**What to produce**
All entries are to be transcribed exactly. Pictures are not part of the copy.

Entries taken from a collection
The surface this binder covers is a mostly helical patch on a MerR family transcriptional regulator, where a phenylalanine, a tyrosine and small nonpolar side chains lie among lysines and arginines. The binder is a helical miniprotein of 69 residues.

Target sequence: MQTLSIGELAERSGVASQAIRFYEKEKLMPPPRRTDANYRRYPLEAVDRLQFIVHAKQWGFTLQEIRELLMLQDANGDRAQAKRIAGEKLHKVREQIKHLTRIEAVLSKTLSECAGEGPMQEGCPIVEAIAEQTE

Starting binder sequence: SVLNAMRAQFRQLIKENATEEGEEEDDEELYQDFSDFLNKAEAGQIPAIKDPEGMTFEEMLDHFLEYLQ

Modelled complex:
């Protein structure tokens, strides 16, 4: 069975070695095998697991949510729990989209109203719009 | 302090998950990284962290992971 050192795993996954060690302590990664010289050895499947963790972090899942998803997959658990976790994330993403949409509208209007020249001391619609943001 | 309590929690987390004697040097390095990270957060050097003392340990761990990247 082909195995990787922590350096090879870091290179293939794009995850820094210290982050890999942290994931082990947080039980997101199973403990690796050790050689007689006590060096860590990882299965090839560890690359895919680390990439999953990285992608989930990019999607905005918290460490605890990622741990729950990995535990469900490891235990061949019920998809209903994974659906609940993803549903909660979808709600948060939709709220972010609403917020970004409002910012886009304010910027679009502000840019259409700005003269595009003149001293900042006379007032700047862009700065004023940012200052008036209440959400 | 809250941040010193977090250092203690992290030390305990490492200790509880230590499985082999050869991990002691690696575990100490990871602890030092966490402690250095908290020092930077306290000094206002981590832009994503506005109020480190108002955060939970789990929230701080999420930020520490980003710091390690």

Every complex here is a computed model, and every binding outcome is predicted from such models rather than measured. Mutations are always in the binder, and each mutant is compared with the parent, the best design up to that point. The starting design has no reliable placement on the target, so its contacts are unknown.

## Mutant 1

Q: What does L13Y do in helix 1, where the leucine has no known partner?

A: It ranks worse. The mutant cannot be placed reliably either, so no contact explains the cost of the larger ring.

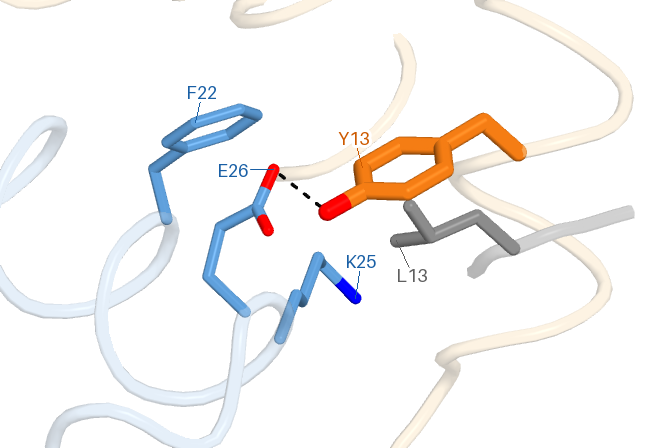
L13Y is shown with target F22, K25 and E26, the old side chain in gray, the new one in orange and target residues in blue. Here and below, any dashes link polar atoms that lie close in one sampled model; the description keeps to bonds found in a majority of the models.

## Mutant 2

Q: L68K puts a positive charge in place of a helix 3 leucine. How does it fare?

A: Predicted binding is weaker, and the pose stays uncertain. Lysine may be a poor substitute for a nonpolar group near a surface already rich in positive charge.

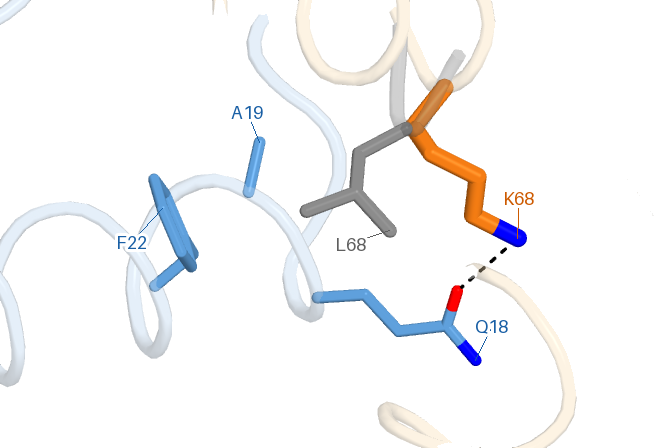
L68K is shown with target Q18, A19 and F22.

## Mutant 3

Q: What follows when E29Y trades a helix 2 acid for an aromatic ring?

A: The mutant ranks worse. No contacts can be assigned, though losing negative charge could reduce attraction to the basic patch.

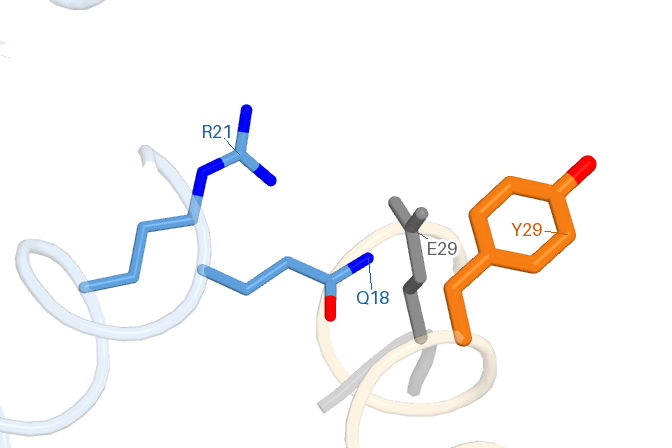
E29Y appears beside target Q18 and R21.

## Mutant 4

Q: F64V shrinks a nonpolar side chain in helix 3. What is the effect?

**Solved problem**
The surface this binder covers is a mostly helical patch on a MerR family transcriptional regulator, where a phenylalanine, a tyrosine and small nonpolar side chains lie among lysines and arginines. The binder is a helical miniprotein of 69 residues.

Target sequence: MQTLSIGELAERSGVASQAIRFYEKEKLMPPPRRTDANYRRYPLEAVDRLQFIVHAKQWGFTLQEIRELLMLQDANGDRAQAKRIAGEKLHKVREQIKHLTRIEAVLSKTLSECAGEGPMQEGCPIVEAIAEQTE

Starting binder sequence: SVLNAMRAQFRQLIKENATEEGEEEDDEELYQDFSDFLNKAEAGQIPAIKDPEGMTFEEMLDHFLEYLQ

Modelled complex:
């Protein structure tokens, strides 16, 4: 069975070695095998697991949510729990989209109203719009 | 302090998950990284962290992971 050192795993996954060690302590990664010289050895499947963790972090899942998803997959658990976790994330993403949409509208209007020249001391619609943001 | 309590929690987390004697040097390095990270957060050097003392340990761990990247 082909195995990787922590350096090879870091290179293939794009995850820094210290982050890999942290994931082990947080039980997101199973403990690796050790050689007689006590060096860590990882299965090839560890690359895919680390990439999953990285992608989930990019999607905005918290460490605890990622741990729950990995535990469900490891235990061949019920998809209903994974659906609940993803549903909660979808709600948060939709709220972010609403917020970004409002910012886009304010910027679009502000840019259409700005003269595009003149001293900042006379007032700047862009700065004023940012200052008036209440959400 | 809250941040010193977090250092203690992290030390305990490492200790509880230590499985082999050869991990002691690696575990100490990871602890030092966490402690250095908290020092930077306290000094206002981590832009994503506005109020480190108002955060939970789990929230701080999420930020520490980003710091390690």

Every complex here is a computed model, and every binding outcome is predicted from such models rather than measured. Mutations are always in the binder, and each mutant is compared with the parent, the best design up to that point. The starting design has no reliable placement on the target, so its contacts are unknown.

## Mutant 1

Q: What does L13Y do in helix 1, where the leucine has no known partner?

A: It ranks worse. The mutant cannot be placed reliably either, so no contact explains the cost of the larger ring.

L13Y is shown with target F22, K25 and E26, the old side chain in gray, the new one in orange and target residues in blue. Here and below, any dashes link polar atoms that lie close in one sampled model; the description keeps to bonds found in a majority of the models.

## Mutant 2

Q: L68K puts a positive charge in place of a helix 3 leucine. How does it fare?

A: Predicted binding is weaker, and the pose stays uncertain. Lysine may be a poor substitute for a nonpolar group near a surface already rich in positive charge.

L68K is shown with target Q18, A19 and F22.

## Mutant 3

Q: What follows when E29Y trades a helix 2 acid for an aromatic ring?

A: The mutant ranks worse. No contacts can be assigned, though losing negative charge could reduce attraction to the basic patch.

E29Y appears beside target Q18 and R21.

## Mutant 4

Q: F64V shrinks a nonpolar side chain in helix 3. What is the effect?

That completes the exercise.